● Records for this exercise
------------------------------

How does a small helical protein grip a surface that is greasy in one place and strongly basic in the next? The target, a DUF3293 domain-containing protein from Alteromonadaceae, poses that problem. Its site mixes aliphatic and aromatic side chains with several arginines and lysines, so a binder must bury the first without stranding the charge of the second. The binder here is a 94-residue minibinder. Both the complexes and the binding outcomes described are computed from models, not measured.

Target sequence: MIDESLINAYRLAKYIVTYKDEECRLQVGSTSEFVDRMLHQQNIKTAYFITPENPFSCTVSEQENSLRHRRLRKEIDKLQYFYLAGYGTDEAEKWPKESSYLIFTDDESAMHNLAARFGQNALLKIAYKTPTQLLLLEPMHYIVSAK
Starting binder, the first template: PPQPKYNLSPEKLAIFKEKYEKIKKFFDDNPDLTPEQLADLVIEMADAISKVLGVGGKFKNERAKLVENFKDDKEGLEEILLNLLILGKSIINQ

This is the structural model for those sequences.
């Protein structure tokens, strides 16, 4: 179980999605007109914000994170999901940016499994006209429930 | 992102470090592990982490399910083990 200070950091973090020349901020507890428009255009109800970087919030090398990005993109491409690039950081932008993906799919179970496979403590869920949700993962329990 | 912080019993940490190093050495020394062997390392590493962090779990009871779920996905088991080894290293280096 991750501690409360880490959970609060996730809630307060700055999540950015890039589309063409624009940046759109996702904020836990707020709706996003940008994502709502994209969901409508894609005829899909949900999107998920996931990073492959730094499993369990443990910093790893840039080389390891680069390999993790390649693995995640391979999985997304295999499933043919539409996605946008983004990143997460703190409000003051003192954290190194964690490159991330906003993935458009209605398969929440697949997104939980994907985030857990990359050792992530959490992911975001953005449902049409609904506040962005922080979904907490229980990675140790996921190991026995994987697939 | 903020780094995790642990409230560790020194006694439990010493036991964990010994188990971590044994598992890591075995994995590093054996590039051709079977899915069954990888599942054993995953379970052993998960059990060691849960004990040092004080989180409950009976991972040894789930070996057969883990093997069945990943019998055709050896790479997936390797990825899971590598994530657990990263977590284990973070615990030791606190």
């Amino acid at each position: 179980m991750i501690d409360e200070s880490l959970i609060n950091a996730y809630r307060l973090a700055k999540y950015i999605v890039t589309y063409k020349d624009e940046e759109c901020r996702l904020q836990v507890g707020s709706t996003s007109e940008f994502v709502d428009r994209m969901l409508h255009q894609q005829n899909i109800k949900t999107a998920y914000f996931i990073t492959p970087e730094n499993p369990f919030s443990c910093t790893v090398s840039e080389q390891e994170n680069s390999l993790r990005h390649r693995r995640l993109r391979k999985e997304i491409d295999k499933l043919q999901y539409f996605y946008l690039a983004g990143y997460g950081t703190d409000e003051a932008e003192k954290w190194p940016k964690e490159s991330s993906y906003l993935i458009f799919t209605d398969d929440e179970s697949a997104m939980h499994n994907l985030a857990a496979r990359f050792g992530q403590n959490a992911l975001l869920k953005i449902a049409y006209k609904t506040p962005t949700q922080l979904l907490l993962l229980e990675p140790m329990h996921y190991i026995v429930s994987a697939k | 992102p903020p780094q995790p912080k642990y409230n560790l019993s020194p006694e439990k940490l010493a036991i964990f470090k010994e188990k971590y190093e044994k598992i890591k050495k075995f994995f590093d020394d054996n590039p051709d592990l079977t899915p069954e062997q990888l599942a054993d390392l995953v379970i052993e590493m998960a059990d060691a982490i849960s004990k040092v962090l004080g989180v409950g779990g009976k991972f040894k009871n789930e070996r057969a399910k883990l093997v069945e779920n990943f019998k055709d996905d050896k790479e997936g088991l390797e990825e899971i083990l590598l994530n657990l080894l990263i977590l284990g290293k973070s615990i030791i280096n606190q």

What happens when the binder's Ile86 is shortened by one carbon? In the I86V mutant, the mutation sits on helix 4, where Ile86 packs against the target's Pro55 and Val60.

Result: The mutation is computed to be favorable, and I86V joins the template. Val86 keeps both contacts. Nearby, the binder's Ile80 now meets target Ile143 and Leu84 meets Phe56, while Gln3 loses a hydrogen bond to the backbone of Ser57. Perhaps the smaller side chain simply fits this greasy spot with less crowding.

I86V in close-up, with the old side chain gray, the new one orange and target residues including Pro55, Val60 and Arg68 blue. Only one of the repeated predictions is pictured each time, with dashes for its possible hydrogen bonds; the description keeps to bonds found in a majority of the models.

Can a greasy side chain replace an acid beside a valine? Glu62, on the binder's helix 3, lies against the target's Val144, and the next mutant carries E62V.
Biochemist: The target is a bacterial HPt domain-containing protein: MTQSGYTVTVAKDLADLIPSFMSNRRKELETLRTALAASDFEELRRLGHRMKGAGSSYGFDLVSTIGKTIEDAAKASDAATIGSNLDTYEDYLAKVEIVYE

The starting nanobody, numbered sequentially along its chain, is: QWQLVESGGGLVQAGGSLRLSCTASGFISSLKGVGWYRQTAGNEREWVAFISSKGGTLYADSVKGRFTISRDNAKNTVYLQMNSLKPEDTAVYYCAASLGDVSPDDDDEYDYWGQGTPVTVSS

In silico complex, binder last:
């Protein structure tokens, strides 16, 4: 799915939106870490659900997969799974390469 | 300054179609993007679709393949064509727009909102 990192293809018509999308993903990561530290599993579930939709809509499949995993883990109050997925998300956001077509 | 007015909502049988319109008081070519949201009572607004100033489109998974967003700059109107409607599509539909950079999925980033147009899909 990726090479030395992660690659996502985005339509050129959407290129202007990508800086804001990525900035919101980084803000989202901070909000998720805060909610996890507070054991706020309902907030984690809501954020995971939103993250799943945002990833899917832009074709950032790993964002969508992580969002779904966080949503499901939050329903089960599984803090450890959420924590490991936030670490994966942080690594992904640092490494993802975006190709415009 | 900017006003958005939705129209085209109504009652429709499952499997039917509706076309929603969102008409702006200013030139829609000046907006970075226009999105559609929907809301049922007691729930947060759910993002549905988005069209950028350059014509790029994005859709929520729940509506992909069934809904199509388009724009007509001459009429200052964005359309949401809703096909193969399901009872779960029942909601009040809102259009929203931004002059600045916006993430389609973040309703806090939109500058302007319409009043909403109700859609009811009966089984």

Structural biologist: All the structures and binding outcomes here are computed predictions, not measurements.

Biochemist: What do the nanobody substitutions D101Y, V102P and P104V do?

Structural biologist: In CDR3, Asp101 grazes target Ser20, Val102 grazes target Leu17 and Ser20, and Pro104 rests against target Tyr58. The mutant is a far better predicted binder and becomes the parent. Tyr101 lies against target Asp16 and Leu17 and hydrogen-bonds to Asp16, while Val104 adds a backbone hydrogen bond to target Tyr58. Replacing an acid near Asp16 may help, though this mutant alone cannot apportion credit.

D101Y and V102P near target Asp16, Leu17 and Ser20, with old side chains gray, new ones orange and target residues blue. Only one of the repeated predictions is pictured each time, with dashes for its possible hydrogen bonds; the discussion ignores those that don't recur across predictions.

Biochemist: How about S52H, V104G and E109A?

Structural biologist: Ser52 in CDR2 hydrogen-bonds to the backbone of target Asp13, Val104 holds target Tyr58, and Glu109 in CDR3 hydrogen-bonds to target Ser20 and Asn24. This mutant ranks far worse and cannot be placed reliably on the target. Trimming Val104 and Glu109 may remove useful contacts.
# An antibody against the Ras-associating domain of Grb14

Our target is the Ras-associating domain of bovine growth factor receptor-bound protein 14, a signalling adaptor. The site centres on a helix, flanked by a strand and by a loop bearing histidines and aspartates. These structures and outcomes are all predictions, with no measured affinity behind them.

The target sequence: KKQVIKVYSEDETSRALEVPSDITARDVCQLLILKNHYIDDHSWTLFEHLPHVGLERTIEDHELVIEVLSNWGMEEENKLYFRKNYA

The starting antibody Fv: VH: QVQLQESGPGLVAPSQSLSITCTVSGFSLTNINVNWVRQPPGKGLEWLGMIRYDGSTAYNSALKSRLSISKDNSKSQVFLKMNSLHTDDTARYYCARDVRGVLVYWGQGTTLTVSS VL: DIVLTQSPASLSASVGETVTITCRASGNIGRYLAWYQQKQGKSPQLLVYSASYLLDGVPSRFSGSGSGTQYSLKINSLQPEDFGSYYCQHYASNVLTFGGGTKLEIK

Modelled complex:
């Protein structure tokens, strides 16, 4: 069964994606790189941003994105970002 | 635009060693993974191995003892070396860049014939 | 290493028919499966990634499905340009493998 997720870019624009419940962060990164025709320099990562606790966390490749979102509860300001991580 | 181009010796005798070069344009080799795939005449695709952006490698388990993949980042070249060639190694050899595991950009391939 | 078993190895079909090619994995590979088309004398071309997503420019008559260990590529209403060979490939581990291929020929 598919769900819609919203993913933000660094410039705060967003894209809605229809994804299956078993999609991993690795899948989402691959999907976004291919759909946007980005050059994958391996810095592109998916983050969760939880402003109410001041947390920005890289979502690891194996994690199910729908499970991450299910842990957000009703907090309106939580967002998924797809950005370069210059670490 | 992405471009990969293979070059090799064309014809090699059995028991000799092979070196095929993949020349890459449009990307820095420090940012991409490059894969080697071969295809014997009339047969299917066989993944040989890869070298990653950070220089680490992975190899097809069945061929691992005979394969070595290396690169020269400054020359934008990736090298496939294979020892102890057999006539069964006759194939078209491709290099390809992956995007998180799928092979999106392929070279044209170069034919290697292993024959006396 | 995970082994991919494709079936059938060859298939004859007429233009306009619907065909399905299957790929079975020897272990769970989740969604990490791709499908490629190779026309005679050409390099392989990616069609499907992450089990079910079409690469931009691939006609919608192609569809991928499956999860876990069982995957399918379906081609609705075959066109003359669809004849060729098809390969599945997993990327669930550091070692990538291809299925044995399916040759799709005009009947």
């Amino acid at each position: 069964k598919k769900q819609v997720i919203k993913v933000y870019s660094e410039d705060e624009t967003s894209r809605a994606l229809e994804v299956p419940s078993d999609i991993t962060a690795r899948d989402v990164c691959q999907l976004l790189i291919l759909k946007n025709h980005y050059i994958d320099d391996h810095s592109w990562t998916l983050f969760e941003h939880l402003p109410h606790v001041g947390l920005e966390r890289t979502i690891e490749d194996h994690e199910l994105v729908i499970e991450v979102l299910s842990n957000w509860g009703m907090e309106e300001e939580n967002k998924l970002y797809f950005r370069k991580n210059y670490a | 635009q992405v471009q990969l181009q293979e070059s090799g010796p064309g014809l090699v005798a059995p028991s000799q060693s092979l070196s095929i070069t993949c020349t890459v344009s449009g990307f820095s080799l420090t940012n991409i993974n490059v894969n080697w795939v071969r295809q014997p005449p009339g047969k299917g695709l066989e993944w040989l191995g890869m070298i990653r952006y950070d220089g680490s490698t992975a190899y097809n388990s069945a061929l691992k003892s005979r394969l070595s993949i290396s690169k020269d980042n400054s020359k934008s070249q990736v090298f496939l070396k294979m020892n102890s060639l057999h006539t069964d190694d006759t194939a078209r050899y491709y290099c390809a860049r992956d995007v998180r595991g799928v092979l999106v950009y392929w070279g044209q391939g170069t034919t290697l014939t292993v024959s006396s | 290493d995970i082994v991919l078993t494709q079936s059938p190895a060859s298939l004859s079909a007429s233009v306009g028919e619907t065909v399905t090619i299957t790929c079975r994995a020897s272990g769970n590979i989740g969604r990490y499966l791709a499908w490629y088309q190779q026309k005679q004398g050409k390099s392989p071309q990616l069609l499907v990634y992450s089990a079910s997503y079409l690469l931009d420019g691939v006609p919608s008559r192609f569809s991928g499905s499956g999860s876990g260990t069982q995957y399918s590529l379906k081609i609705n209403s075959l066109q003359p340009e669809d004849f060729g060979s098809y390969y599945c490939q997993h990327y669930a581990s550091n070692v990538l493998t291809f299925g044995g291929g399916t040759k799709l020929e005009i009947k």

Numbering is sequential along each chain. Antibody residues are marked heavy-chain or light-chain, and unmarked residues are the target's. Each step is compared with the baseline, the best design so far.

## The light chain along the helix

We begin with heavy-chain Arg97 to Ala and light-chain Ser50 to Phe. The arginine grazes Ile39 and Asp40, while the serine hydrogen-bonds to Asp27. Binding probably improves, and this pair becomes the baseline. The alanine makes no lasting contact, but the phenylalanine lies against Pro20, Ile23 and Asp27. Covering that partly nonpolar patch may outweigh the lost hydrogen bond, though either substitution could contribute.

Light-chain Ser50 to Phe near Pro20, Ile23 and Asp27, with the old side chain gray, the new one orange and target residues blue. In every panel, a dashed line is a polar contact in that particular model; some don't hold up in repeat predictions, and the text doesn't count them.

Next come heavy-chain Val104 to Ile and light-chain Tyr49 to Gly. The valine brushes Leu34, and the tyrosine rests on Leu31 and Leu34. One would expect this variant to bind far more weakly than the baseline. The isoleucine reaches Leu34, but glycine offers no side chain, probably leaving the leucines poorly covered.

------------------------------

● Instructions for the task
The answer must consist of every line above that holds the string "them", copied exactly.

● Expected answer
Our target is the Ras-associating domain of bovine growth factor receptor-bound protein 14, a signalling adaptor. The site centres on a helix, flanked by a strand and by a loop bearing histidines and aspartates. These structures and outcomes are all predictions, with no measured affinity behind them.
Light-chain Ser50 to Phe near Pro20, Ile23 and Asp27, with the old side chain gray, the new one orange and target residues blue. In every panel, a dashed line is a polar contact in that particular model; some don't hold up in repeat predictions, and the text doesn't count them.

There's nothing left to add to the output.